=== Begin Enclosure ===
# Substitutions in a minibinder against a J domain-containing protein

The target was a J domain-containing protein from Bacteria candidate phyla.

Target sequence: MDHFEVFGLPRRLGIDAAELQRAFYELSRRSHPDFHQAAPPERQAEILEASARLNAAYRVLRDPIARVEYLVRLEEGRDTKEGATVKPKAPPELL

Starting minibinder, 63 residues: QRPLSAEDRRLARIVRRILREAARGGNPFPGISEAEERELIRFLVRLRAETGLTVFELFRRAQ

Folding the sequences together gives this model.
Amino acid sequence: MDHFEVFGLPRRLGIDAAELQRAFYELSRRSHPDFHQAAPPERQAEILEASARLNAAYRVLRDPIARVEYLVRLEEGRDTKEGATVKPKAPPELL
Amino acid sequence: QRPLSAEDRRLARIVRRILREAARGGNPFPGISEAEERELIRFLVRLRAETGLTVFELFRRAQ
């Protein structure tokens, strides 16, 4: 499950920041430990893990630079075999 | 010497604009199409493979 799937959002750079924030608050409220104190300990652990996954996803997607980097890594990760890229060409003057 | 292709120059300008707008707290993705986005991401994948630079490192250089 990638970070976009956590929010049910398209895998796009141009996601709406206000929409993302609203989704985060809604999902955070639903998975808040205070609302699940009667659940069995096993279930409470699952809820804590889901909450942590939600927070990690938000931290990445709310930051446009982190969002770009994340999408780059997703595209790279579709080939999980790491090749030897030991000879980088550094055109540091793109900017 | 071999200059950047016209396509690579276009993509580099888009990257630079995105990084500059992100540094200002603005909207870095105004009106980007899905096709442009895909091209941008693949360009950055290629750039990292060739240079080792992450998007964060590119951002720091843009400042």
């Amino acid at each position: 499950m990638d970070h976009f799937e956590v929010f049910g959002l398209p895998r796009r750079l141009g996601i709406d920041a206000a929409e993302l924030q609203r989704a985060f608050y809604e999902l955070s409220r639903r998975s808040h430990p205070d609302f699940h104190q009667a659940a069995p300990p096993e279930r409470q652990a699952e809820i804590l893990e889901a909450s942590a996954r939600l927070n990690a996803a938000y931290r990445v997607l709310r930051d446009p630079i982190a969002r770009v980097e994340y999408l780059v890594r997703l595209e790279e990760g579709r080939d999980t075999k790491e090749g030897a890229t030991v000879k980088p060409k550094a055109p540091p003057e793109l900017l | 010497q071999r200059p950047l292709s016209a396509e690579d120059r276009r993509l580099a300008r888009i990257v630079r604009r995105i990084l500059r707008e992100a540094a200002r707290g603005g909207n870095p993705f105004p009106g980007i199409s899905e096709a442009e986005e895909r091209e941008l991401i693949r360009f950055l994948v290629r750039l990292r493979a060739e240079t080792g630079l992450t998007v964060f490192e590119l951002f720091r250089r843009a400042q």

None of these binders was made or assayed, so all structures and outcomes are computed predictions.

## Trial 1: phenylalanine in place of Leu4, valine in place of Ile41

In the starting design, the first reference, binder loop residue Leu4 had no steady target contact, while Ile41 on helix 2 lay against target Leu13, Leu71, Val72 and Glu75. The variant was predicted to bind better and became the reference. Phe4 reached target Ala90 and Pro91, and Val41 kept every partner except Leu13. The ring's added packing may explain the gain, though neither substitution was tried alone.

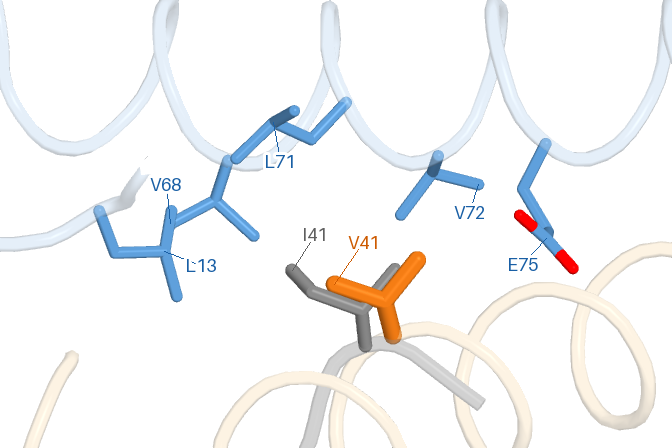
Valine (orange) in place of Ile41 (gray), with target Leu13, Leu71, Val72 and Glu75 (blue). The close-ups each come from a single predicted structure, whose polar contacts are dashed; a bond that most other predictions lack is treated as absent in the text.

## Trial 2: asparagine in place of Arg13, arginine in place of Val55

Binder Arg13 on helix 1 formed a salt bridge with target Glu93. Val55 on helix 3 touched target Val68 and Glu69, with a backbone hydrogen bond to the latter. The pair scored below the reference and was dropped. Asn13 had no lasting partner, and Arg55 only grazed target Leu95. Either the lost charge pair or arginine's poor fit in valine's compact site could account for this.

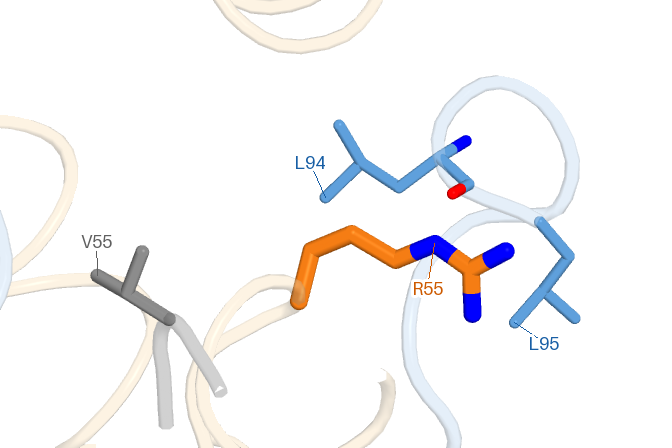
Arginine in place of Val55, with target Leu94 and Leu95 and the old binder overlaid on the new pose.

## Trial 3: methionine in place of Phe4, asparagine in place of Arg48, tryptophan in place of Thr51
=== End Enclosure ===
## EXERCISE BRIEF:
From the first line to the last, set down the records word for word and drop the images.

## ANSWER SPACE:
# Substitutions in a minibinder against a J domain-containing protein

The target was a J domain-containing protein from Bacteria candidate phyla.

Target sequence: MDHFEVFGLPRRLGIDAAELQRAFYELSRRSHPDFHQAAPPERQAEILEASARLNAAYRVLRDPIARVEYLVRLEEGRDTKEGATVKPKAPPELL

Starting minibinder, 63 residues: QRPLSAEDRRLARIVRRILREAARGGNPFPGISEAEERELIRFLVRLRAETGLTVFELFRRAQ

Folding the sequences together gives this model.
Amino acid sequence: MDHFEVFGLPRRLGIDAAELQRAFYELSRRSHPDFHQAAPPERQAEILEASARLNAAYRVLRDPIARVEYLVRLEEGRDTKEGATVKPKAPPELL
Amino acid sequence: QRPLSAEDRRLARIVRRILREAARGGNPFPGISEAEERELIRFLVRLRAETGLTVFELFRRAQ
């Protein structure tokens, strides 16, 4: 499950920041430990893990630079075999 | 010497604009199409493979 799937959002750079924030608050409220104190300990652990996954996803997607980097890594990760890229060409003057 | 292709120059300008707008707290993705986005991401994948630079490192250089 990638970070976009956590929010049910398209895998796009141009996601709406206000929409993302609203989704985060809604999902955070639903998975808040205070609302699940009667659940069995096993279930409470699952809820804590889901909450942590939600927070990690938000931290990445709310930051446009982190969002770009994340999408780059997703595209790279579709080939999980790491090749030897030991000879980088550094055109540091793109900017 | 071999200059950047016209396509690579276009993509580099888009990257630079995105990084500059992100540094200002603005909207870095105004009106980007899905096709442009895909091209941008693949360009950055290629750039990292060739240079080792992450998007964060590119951002720091843009400042």
């Amino acid at each position: 499950m990638d970070h976009f799937e956590v929010f049910g959002l398209p895998r796009r750079l141009g996601i709406d920041a206000a929409e993302l924030q609203r989704a985060f608050y809604e999902l955070s409220r639903r998975s808040h430990p205070d609302f699940h104190q009667a659940a069995p300990p096993e279930r409470q652990a699952e809820i804590l893990e889901a909450s942590a996954r939600l927070n990690a996803a938000y931290r990445v997607l709310r930051d446009p630079i982190a969002r770009v980097e994340y999408l780059v890594r997703l595209e790279e990760g579709r080939d999980t075999k790491e090749g030897a890229t030991v000879k980088p060409k550094a055109p540091p003057e793109l900017l | 010497q071999r200059p950047l292709s016209a396509e690579d120059r276009r993509l580099a300008r888009i990257v630079r604009r995105i990084l500059r707008e992100a540094a200002r707290g603005g909207n870095p993705f105004p009106g980007i199409s899905e096709a442009e986005e895909r091209e941008l991401i693949r360009f950055l994948v290629r750039l990292r493979a060739e240079t080792g630079l992450t998007v964060f490192e590119l951002f720091r250089r843009a400042q």

None of these binders was made or assayed, so all structures and outcomes are computed predictions.

## Trial 1: phenylalanine in place of Leu4, valine in place of Ile41

In the starting design, the first reference, binder loop residue Leu4 had no steady target contact, while Ile41 on helix 2 lay against target Leu13, Leu71, Val72 and Glu75. The variant was predicted to bind better and became the reference. Phe4 reached target Ala90 and Pro91, and Val41 kept every partner except Leu13. The ring's added packing may explain the gain, though neither substitution was tried alone.

Valine (orange) in place of Ile41 (gray), with target Leu13, Leu71, Val72 and Glu75 (blue). The close-ups each come from a single predicted structure, whose polar contacts are dashed; a bond that most other predictions lack is treated as absent in the text.

## Trial 2: asparagine in place of Arg13, arginine in place of Val55

Binder Arg13 on helix 1 formed a salt bridge with target Glu93. Val55 on helix 3 touched target Val68 and Glu69, with a backbone hydrogen bond to the latter. The pair scored below the reference and was dropped. Asn13 had no lasting partner, and Arg55 only grazed target Leu95. Either the lost charge pair or arginine's poor fit in valine's compact site could account for this.

Arginine in place of Val55, with target Leu94 and Leu95 and the old binder overlaid on the new pose.

## Trial 3: methionine in place of Phe4, asparagine in place of Arg48, tryptophan in place of Thr51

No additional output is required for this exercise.